[Records from a data source]

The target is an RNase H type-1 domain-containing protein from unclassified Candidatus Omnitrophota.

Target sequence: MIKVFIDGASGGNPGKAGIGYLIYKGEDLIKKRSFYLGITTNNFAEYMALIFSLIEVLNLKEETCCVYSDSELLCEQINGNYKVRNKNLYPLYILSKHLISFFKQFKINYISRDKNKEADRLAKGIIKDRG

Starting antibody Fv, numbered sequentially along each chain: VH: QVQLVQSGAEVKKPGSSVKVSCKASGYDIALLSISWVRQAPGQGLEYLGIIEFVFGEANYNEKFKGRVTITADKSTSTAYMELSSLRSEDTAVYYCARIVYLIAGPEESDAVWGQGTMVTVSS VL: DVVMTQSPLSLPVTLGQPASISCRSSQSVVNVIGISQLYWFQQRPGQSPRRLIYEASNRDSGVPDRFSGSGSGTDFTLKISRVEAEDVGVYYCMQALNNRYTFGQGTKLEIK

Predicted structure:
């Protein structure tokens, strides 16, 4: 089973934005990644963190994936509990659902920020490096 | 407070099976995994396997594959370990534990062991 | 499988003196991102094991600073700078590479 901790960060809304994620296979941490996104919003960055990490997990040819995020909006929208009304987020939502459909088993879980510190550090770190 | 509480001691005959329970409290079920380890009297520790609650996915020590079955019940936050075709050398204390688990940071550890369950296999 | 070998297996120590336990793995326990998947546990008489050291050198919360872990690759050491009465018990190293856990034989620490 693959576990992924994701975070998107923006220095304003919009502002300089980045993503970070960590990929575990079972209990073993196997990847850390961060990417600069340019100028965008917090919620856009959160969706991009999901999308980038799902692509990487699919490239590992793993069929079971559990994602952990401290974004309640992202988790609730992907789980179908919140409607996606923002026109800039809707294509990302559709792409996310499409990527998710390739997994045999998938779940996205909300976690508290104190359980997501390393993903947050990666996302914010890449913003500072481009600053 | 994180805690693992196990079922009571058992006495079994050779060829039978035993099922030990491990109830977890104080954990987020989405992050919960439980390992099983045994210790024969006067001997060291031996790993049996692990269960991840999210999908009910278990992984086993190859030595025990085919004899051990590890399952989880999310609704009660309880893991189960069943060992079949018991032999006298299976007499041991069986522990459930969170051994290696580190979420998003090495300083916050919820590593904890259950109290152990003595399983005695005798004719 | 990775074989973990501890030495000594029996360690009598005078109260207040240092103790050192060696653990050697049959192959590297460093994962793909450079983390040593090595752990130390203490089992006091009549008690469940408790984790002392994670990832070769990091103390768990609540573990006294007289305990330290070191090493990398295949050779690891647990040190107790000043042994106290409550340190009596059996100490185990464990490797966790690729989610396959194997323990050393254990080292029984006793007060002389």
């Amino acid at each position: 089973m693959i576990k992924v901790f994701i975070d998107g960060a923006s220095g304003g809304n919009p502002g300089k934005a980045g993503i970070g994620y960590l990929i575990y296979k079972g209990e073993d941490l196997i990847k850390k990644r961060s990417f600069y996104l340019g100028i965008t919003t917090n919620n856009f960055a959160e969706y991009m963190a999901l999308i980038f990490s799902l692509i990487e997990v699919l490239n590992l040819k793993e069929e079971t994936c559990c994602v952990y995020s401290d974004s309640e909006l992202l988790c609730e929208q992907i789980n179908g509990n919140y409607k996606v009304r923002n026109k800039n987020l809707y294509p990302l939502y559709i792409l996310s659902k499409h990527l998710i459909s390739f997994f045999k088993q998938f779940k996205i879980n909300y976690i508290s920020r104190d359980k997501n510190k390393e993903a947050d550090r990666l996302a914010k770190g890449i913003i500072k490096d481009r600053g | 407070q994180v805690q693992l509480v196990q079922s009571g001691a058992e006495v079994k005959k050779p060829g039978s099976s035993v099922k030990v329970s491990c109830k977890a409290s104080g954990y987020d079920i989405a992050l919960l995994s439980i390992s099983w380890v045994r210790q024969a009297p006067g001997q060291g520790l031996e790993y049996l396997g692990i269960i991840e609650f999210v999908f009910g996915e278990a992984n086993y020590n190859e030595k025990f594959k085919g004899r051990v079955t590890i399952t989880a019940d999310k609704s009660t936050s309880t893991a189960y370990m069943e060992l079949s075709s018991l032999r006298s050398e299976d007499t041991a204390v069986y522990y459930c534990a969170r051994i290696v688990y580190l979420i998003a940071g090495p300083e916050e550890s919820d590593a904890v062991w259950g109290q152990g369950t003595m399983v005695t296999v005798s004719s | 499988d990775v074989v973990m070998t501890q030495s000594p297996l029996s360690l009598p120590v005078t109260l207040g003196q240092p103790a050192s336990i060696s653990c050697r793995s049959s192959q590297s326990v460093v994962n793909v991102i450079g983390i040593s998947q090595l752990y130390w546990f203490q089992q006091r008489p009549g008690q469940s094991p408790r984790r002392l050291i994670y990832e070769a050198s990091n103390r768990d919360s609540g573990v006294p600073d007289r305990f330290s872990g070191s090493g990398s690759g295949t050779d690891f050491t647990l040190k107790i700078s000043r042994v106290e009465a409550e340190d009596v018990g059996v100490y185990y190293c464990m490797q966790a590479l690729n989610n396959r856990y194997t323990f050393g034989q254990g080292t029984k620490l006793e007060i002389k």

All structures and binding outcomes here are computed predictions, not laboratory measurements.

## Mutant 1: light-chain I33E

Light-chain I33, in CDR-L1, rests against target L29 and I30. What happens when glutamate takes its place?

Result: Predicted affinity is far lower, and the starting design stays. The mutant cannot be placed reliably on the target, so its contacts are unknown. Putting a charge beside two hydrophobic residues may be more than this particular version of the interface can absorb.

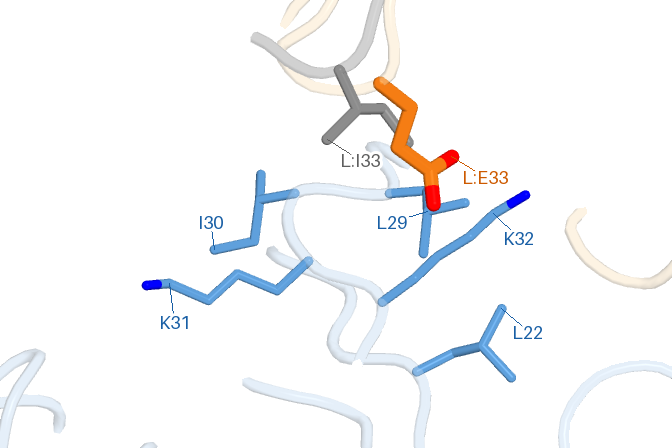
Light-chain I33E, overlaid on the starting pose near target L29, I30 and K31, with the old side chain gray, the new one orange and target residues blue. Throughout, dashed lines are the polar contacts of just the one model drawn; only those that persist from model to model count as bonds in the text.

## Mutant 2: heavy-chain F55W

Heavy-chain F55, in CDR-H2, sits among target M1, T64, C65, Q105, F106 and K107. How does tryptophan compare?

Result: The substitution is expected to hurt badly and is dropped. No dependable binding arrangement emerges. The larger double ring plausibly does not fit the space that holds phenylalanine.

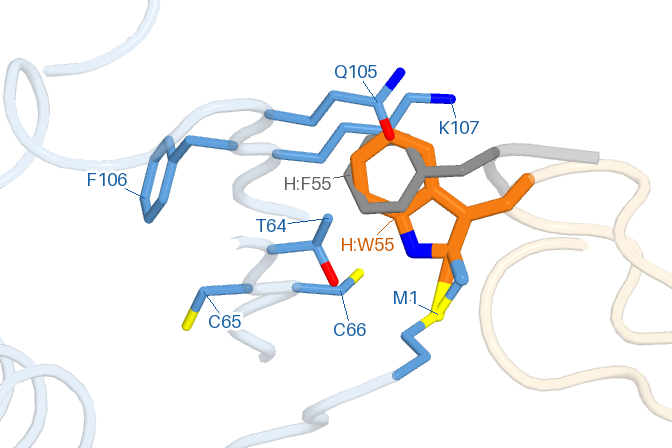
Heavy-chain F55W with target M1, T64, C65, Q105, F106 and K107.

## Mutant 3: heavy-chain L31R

[Activity] Please retype only the lines from the line that holds "## Mutant 1: light-chain I33E" through the end of the records, exactly as they stand, and drop every picture.

[Output for this task]
## Mutant 1: light-chain I33E

Light-chain I33, in CDR-L1, rests against target L29 and I30. What happens when glutamate takes its place?

Result: Predicted affinity is far lower, and the starting design stays. The mutant cannot be placed reliably on the target, so its contacts are unknown. Putting a charge beside two hydrophobic residues may be more than this particular version of the interface can absorb.

Light-chain I33E, overlaid on the starting pose near target L29, I30 and K31, with the old side chain gray, the new one orange and target residues blue. Throughout, dashed lines are the polar contacts of just the one model drawn; only those that persist from model to model count as bonds in the text.

## Mutant 2: heavy-chain F55W

Heavy-chain F55, in CDR-H2, sits among target M1, T64, C65, Q105, F106 and K107. How does tryptophan compare?

Result: The substitution is expected to hurt badly and is dropped. No dependable binding arrangement emerges. The larger double ring plausibly does not fit the space that holds phenylalanine.

Heavy-chain F55W with target M1, T64, C65, Q105, F106 and K107.

## Mutant 3: heavy-chain L31R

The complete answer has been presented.